Meta Data Optimization For Professional Services Websites

Generally professional legal service websites are heavily Google centric and do not receive much organic search traffic from other search engines like BING or Yahoo. Another KPI, conversion rate of organic traffic, was also lower than expected. Reviewing the top performing attorney websites in several major metro markets in diverse practice areas, from many competitors websites like Justia, iLawyer marketing and SLS marketing, highlighting the use of unique meta data to maximize their organic audience and improve search engine indexation and page relevance to search user queries. The websites that showed up well in SERP’s page with greater visibility and frequency had a common characteristic of unique Meta keywords, unique Meta descriptions and unique title tags.

paid-search-marketingHow Search Engines Use Meta Data

While it is common marketing knowledge that Google does not read meta keywords for use in their algorithm as stated frequently by Matt Cutts from Google, there are 1,00’s of other search engines that do use this information to help establish page relevance and better indexation. Consider these two points about how search engines use Meta data.

  • While Google may not read Meta data, why do they stress it in their webmaster tool? In Google Webmaster tools under HTML improvements, WMT commonly lists and shows duplicative Meta data. Google actually recommends through their Webmaster tools to go “old school SEO” and improve your website by remove duplicative Meta data and provide unique titles, keywords, and descriptions for greater relevancy to user queries.
  • Recently Google has gone back to indexing news sites with Meta data.  Google recommends news sites and news articles identify story topics with by using unique Meta keywords to gain better relevancy and topic clarification.

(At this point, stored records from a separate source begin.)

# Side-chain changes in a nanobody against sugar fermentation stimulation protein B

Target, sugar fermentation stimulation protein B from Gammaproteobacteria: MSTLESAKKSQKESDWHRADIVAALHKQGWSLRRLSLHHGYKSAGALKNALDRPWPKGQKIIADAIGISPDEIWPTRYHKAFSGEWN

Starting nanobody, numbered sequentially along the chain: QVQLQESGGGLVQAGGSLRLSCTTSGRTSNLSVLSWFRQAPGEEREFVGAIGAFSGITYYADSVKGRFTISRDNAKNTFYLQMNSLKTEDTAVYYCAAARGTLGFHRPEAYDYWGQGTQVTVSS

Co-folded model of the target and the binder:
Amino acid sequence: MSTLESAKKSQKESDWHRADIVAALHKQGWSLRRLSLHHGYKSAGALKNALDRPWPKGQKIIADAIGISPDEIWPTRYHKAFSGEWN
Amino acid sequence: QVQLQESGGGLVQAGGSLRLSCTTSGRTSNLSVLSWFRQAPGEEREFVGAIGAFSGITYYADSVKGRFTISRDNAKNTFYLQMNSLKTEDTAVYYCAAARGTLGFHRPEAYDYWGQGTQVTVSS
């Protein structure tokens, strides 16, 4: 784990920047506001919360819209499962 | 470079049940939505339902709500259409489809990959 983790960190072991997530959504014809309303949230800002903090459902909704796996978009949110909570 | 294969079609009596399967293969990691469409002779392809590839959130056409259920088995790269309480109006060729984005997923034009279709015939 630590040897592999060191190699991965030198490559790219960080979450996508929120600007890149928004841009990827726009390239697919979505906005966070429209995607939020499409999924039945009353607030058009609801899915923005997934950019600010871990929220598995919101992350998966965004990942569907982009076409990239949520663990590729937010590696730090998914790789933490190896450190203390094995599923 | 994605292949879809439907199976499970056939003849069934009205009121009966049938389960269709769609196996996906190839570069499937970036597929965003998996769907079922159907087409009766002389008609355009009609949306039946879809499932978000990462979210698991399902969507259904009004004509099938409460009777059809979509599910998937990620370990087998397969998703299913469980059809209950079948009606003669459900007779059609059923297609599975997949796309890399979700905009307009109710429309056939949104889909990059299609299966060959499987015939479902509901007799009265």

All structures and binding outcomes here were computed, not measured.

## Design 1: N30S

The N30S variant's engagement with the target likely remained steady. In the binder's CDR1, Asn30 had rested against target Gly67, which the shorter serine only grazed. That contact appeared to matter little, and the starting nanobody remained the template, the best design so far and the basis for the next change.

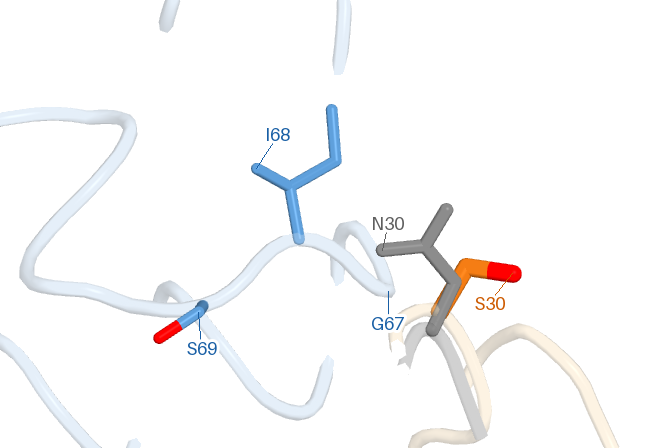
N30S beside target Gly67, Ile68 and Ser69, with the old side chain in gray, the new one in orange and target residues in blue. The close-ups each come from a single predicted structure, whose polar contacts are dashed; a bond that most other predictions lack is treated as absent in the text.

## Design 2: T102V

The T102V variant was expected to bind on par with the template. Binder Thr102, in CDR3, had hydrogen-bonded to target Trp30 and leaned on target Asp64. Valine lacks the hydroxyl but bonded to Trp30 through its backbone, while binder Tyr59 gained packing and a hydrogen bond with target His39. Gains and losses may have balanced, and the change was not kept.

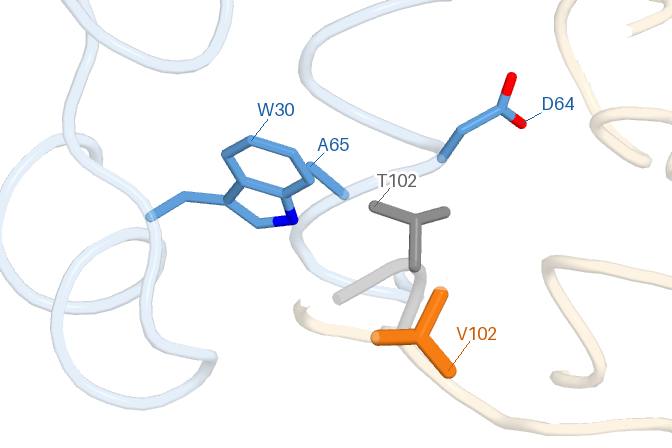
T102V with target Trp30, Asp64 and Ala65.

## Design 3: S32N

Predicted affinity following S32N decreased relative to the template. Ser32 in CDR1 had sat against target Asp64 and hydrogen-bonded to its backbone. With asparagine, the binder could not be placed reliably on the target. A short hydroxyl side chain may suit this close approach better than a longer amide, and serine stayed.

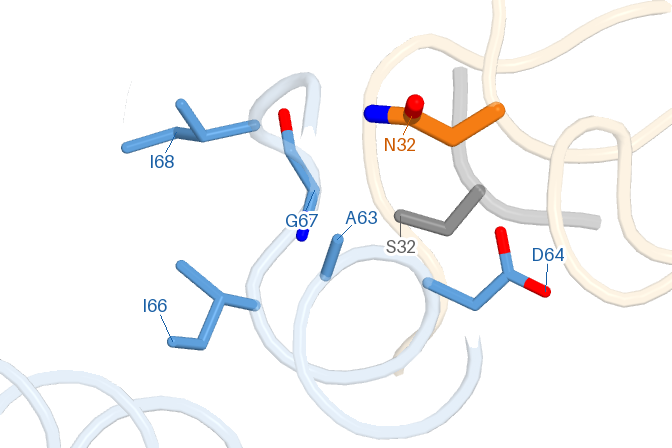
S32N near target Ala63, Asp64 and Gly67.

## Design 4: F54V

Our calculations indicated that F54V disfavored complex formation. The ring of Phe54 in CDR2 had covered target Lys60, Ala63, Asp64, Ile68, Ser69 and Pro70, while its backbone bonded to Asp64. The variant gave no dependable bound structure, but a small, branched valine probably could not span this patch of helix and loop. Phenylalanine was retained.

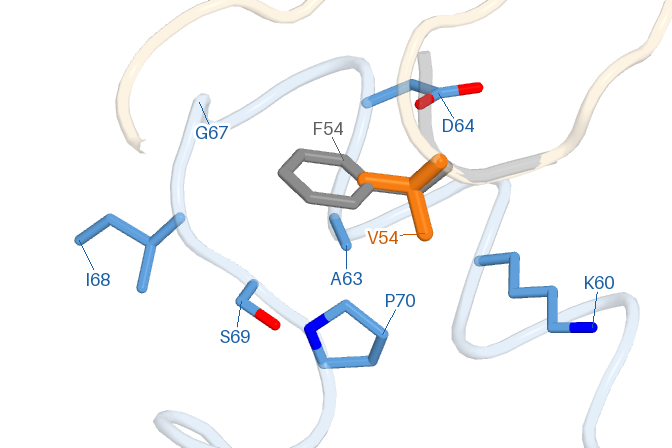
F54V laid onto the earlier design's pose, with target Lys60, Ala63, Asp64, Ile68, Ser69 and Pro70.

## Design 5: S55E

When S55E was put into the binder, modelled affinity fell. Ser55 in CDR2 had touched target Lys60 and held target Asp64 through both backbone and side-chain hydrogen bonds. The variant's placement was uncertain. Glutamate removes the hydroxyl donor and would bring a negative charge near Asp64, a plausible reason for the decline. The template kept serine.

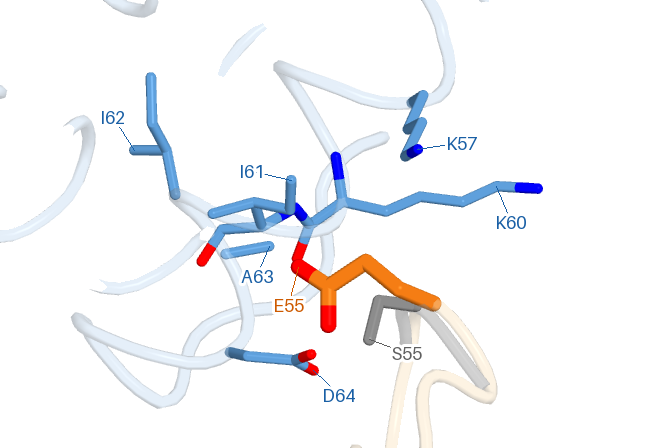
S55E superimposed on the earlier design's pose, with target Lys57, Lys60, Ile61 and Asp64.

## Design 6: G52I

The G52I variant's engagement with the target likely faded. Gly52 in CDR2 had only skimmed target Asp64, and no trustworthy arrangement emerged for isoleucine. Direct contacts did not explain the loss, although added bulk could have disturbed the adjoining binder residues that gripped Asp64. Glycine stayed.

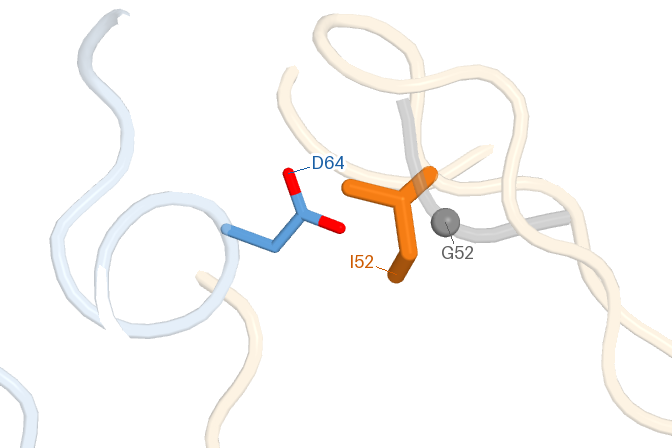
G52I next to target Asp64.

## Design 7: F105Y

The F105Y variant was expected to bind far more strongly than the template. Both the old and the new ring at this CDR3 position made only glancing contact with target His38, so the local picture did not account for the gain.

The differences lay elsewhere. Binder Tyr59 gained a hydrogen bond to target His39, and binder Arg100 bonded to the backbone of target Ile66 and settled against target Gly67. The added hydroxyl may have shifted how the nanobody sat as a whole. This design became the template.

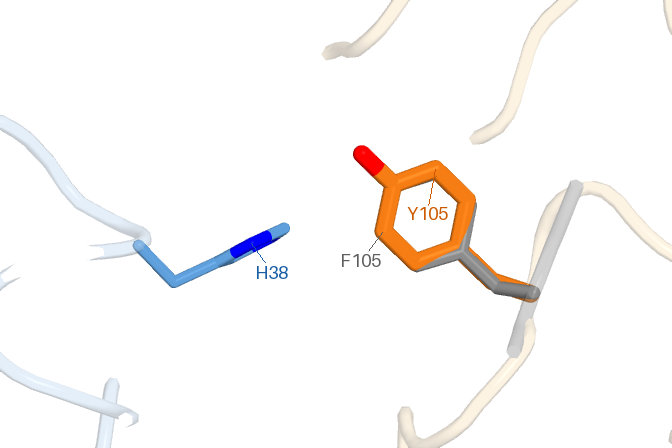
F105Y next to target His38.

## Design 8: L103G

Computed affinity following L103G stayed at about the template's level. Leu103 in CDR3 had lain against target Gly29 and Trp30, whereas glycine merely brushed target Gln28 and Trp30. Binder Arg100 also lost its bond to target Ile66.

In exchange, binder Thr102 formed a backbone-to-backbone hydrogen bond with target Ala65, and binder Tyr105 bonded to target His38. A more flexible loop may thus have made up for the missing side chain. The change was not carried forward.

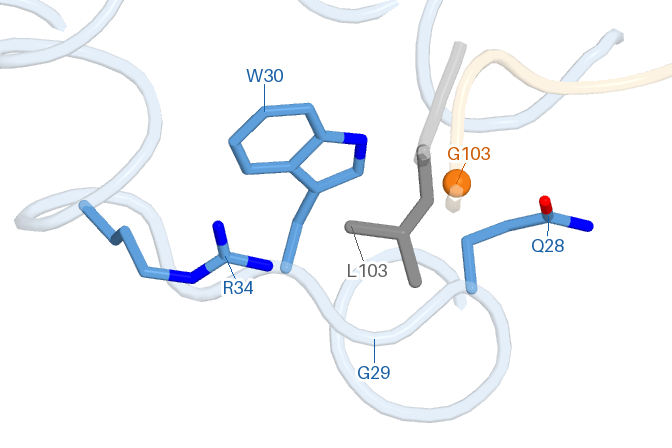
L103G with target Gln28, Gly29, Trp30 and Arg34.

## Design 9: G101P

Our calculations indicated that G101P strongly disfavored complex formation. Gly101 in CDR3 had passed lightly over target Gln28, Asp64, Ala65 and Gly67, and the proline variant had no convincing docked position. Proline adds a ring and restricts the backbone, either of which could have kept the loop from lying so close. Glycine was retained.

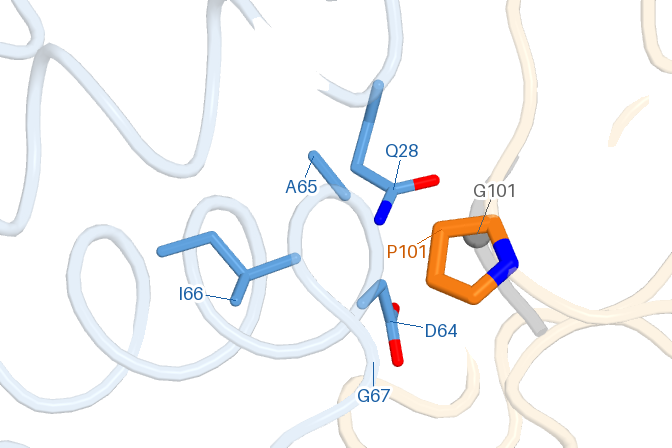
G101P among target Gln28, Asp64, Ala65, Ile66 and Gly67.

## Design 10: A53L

Professional search engine marketers that used consistent quality guidelines to build websites, have continued to include unique Meta content in every site build. Many SEO’s focused on rank tend to ignore quality guidelines while reacting to the latest SEO trend. All the domains that ignore the practice of building page relevancy now have to play catch up, and here’s why.

Algorithm Changes In Google

In April 2012 Matt Cutts in one of his blog posts mentioned Google’s upcoming efforts to improve the site quality and user experience.  At that time, Google was looking to increase the quality of SERP’s by penalizing sites that were openly over-optimizing their domains with questionable SEO practices. This particular algorithm update was called Penguin. Penguin 1.1 was launched around April 24, 2012 and adjusted search results for a number of spam factors including non-diverse back link profiles, aggressive redundant anchor text, keyword stuffing and over-optimized title tags to name a few. This “over-optimization” of title tags includes titles that well exceed the standard character limitations. One common misdiagnosed SEO problem from Penguin is that it’s only link problem, when in fact it might be an poor optimization or over-optimization problem.

Most Meta data has a standard number of characters that will be displayed across the search engines. For example, title tags of 70 characters or less will show up in a Google search and 72 characters or less will show up in a BING or Yahoo search. When you research top performing sites you will see that many of these sites use no more than 70 characters to identify what each page is all about. Most websites that exceed 70 characters and use an abundance of keywords in the title tags tend to perform at a less than optimal level along with being poorly indexed.

SEO Industry Standards “Old School” Style

When it comes to keyword usage in the Meta keywords, the general rule of thumb is 3 to 5 unique keywords that support the relevancy of the page. A common SEO “black hat” tactic is to stuff a bunch of keywords in the string, repeat keywords in this string, or simply ignore the keywords because “Google doesn’t read it”. All of these are bad ideas. The Meta keywords help explains what the page is about, especially when the primary keyword of the page topic being the first phrase listed. The remaining keywords need to be relevant and non-duplicative to the primary keyword. Semantic indexing further reinforces the quality of the on page topic and improves the search engines understanding of what the page is truly all about. The outcome is that this page is easier to index because it is easier for search bots to understand. The byproduct of helping the search engines identify and understand the content on the page is with correct and consistent basic optimization is better placement in the results pages.